The Holocaust is “a responsibility that each and every one of us bears in our country,” regardless of religion or family history, Scholz said.
Approximately 6 million Jews were killed during the Holocaust, with about 1 million of them murdered at Auschwitz before its liberation by Soviet troops on Jan. 27, 1945.
“They were gassed, shot, they died of hunger, forced labor, and medical experiments,” Scholz said. These were “more than a million unique people, individuals, wives and husbands, boys and girls, grandmothers and grandfathers.”
He also honored other Holocaust victims, including Sinti and Roma, political opponents of the Nazi regime, homosexuals, the sick, and people with disabilities.
“Anyone who supports terrorism, anyone who incites antisemitism must expect to be prosecuted,” Scholz said at the event.

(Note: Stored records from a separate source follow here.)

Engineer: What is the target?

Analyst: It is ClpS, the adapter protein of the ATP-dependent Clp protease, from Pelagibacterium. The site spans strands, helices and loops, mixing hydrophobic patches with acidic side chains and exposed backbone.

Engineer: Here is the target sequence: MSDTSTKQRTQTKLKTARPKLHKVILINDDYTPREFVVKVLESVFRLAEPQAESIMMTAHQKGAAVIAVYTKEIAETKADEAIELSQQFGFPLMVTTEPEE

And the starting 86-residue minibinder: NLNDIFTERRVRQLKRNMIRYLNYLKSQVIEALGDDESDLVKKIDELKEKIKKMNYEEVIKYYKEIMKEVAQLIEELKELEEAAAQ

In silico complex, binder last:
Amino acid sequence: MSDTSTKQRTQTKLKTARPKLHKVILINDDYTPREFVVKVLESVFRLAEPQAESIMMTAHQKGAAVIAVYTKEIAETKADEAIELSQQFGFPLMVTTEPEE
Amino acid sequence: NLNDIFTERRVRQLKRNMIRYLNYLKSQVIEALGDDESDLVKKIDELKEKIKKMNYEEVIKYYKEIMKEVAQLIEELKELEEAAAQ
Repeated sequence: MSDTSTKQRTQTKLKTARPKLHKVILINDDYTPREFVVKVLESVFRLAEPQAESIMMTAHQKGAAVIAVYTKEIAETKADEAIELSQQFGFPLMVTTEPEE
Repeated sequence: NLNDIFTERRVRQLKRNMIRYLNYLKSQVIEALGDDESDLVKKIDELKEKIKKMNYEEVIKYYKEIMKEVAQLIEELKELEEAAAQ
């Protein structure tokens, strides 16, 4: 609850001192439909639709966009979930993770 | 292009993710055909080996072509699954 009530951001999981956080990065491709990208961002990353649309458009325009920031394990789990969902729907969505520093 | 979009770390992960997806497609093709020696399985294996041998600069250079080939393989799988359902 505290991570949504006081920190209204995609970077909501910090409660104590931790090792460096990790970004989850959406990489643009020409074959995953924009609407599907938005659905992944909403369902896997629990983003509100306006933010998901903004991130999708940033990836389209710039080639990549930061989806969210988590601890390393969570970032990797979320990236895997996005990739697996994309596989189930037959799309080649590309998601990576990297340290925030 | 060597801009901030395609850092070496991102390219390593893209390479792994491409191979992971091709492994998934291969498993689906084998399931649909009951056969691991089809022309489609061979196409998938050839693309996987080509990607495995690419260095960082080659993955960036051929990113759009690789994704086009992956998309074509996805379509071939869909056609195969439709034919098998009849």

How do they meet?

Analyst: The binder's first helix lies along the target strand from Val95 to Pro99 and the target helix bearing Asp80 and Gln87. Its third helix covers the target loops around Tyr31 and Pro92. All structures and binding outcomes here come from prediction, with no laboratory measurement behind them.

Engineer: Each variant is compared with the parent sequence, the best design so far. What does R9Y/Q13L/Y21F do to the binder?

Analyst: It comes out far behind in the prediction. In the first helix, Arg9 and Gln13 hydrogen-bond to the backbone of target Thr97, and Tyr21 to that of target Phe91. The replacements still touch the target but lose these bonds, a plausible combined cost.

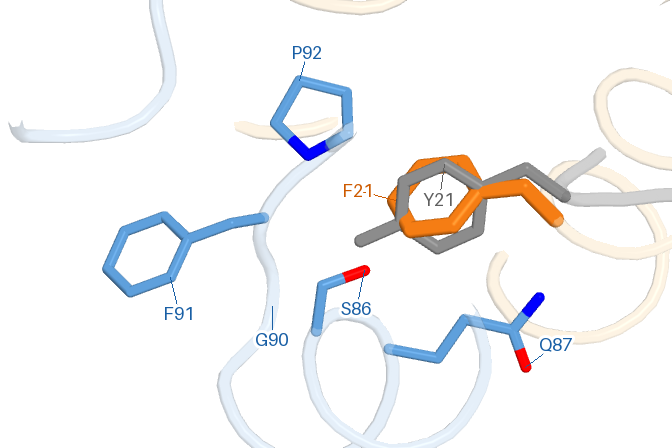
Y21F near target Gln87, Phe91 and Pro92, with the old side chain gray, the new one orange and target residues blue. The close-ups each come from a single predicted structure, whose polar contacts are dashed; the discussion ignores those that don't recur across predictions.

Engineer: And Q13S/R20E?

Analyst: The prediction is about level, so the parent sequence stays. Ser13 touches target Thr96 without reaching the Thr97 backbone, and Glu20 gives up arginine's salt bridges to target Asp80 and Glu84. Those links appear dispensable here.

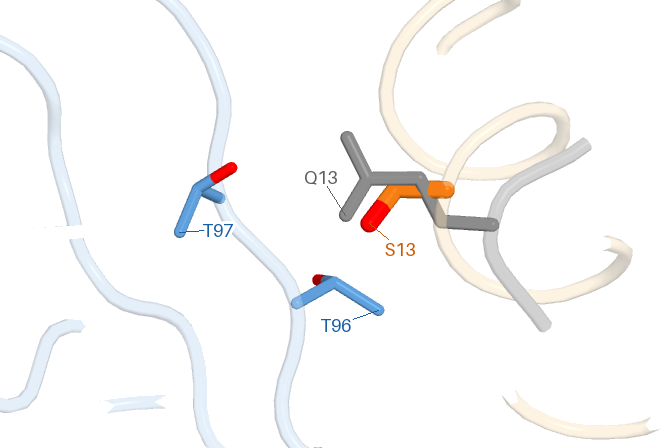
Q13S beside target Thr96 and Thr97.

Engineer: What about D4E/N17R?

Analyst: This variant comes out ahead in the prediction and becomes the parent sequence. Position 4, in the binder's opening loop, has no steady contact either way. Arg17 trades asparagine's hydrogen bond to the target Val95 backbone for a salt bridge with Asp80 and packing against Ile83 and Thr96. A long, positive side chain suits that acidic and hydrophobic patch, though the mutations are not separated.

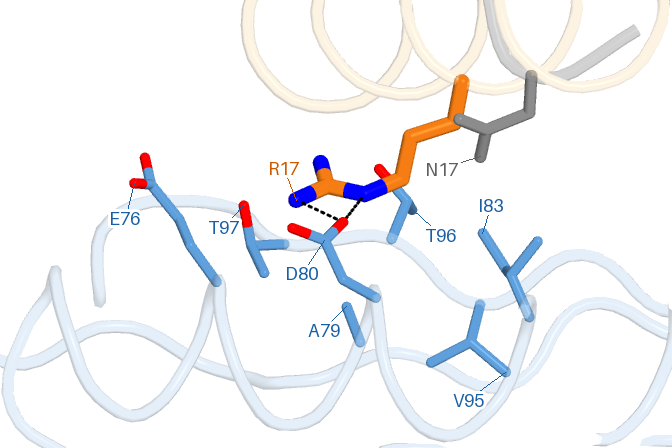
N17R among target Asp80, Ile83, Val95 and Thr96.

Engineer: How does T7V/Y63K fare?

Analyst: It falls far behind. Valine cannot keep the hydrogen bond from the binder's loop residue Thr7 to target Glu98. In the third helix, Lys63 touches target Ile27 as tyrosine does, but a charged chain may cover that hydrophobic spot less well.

Germany has experienced a sharp spike in antisemitism since the Palestinian terrorist group Hamas’s massacre across southern Israel on Oct. 7, 2023, amid the ensuing war in Gaza. In just the first six months of 2024 alone, the number of antisemitic incidents in Berlin surpassed the total for all of the prior year and reached the highest annual count on record, according to Germany’s Federal Association of Departments for Research and Information on Antisemitism (RIAS).
The figures compiled by RIAS were the highest count for a single year since the federally-funded body began monitoring antisemitic incidents in 2015, showing the German capital averaged nearly eight anti-Jewish outrages a day from January to June last year.
According to the Anti-Defamation League (ADL), police registered 5,154 antisemitic incidents in Germany in 2023, a 95 percent increase compared to the previous year.
However, experts believe that the true number of incidents is much higher but not recorded because of reluctance on the part of the victims.
“Only 20 percent of the antisemitic crimes are reported, so the real number should be five times what we have,” Felix Klein, the German federal government’s chief official dealing with antisemitism, told The Algemeiner in an interview in 2023.
On Thursday, Scholz denounced recent attacks on individuals due to their beliefs, gender, or skin color.
“This fight for the inviolability of the dignity of each and every individual continues,” he said. “Our responsibility, 80 years on, is to resist this hatred.”
On Monday, a service will be held at Auschwitz to mark International Holocaust Remembrance Day, which Germany has observed since 1996.
The event will be attended by Britain’s King Charles, French President Emmanuel Macron, German President Frank-Walter Steinmeier, Scholz, and German Vice-Chancellor Robert Habeck.
At the 75th anniversary of the Nazi death camp’s liberation, more than 100 Auschwitz survivors participated in the celebrations in person. Steinmeier has now invited several survivors to travel to the camp for the upcoming event, with fewer than 50 expected to attend.
“There are fewer and fewer,” Steinmeier’s office said. “It is a special feature of the meeting that it will be one of the last with survivors.”